I’ve spent much of my life trying to “push the river.” But now, here I am about to step out of the stream. The river of life flows ever onward. Friendships change. Stuff happens. Grandkids grow, grow up, and family members will change. I will have had experiences that change me. If relationships are about shared experience, what will happen to my relationships while I’m gone?
Everything will have moved on for the space of one year. How much of a river flows by in one year?
Emergencies—without me. I know I’m not indispensable, no one really is. But I am used to being part of this system, making chicken soup when someone is ill. Driving each other to doctors, or loaning the car, grocery shopping for a friend. Minding the kids when the mom is sick.
Friend Barbara fell the other day, broke her elbow and fractured her arm in three places. We are these fragile little eggs, wobbling around in a harsh world. And I’m leaving my safe orbit. Wait! Maybe I have a God complex going on—like how will they manage without me? Seriously?
We always celebrate our birthdays together. I’m going to miss 13 months of birthday dinners!
Is this about my control issues? Will they do things right, if I’m far away? Yeah, I absolutely trust that all those I love will manage their lives, and their emergencies, and their birthdays, just fine without me. But then, that feels really bad, too. Like, don’t they need me? Doesn’t anybody need me?
I’m a kite that has slipped it’s tether. And with that image I can see the flip side of the issue I’m meditating on, here. Do I need them? Do I need their help? Can I manage without my people? How will I live without having the minutia of my life, my days and nights witnessed by the people in my solar system? What happens to a kite when the string breaks?
This trip has elements that remind me of the time when MR “ran away to the ashram” for three months. She needed to step out of the stream of her life for a while. The stress of her job was making her ill, coupled with a number of other major life issues pressing down on her. She went for a week-long yoga and meditation program, then called up to say she “wasn’t coming home, please empty my fridge and take in the mail.” At that time, I was her partner, the one who was suddenly left behind, and it felt really bad, even though I understood her need to do it. That was a very sad Gay Pride week for me, and that summer was a sad and lonely time for me, as I tried to process our separation and her absence.
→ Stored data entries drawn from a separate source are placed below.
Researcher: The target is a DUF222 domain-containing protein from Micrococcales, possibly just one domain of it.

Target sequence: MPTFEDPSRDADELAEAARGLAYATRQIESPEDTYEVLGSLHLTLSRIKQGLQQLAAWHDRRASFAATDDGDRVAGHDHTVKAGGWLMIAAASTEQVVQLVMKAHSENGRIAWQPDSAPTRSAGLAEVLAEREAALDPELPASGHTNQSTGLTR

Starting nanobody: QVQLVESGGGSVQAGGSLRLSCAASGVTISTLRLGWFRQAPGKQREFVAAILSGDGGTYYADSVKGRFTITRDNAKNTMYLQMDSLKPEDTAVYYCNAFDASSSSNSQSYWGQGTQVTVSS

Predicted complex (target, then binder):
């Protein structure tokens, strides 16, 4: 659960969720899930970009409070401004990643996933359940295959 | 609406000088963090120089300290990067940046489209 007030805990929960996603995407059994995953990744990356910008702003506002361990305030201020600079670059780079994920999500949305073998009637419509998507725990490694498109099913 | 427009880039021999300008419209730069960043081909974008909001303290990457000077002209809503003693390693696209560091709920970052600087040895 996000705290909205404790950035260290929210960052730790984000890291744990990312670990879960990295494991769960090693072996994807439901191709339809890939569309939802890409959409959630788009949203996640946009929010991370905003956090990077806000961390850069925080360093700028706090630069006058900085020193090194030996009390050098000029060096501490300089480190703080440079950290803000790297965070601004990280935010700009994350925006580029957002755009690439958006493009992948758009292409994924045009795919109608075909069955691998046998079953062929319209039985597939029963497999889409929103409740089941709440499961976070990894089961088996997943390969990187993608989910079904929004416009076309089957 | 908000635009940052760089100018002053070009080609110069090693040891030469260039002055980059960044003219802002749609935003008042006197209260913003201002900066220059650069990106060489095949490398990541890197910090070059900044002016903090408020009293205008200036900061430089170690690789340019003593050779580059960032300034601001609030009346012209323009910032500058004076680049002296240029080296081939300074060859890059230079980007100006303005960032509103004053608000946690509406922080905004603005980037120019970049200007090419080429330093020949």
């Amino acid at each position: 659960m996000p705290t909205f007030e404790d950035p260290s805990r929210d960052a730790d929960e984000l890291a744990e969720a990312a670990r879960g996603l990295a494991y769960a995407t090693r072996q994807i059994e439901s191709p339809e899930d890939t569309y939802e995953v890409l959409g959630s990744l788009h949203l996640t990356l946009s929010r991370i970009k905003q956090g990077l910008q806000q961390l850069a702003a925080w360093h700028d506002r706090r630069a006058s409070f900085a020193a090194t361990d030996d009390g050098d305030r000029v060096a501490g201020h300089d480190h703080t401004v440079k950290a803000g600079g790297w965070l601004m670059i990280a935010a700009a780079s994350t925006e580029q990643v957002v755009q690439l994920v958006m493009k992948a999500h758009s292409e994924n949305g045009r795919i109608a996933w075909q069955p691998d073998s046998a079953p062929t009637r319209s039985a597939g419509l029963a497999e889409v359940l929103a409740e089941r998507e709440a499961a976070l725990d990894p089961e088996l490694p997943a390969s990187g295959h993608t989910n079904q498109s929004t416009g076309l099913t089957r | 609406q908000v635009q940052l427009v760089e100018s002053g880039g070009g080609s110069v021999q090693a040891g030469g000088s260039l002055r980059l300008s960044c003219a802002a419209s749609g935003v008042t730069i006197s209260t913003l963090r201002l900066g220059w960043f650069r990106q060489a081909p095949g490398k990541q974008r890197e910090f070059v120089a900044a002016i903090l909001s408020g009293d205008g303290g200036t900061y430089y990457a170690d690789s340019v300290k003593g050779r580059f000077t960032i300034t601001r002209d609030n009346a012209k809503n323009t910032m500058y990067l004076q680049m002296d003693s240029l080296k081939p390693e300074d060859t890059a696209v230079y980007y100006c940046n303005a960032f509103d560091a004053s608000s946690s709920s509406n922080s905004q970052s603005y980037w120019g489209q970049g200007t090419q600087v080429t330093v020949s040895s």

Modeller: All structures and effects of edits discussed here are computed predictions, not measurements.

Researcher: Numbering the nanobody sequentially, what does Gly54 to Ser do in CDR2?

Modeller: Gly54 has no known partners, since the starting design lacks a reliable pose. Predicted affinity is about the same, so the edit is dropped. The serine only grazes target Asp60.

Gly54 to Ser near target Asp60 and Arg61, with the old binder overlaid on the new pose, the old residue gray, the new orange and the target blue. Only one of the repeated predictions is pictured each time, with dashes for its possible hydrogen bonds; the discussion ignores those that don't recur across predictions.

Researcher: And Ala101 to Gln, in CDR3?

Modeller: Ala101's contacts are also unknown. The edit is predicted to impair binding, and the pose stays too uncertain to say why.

OK I admit it. I feel guilty to go on this trip. Survivor's guilt? Why am I alive, and so many of my loved ones are gone? My sister had purchased a van with some kind of a heater coil in radiator, so it wouldn't freeze overnight, when they drove to Alaska. They never got to go on that trip. Who do I think I am, to just up and go, and have a great adventure? Don't know. I imagine a sailor leaving home, leaving the known, to go sail off the edge of the map. Maybe I'll find out while i"m out there.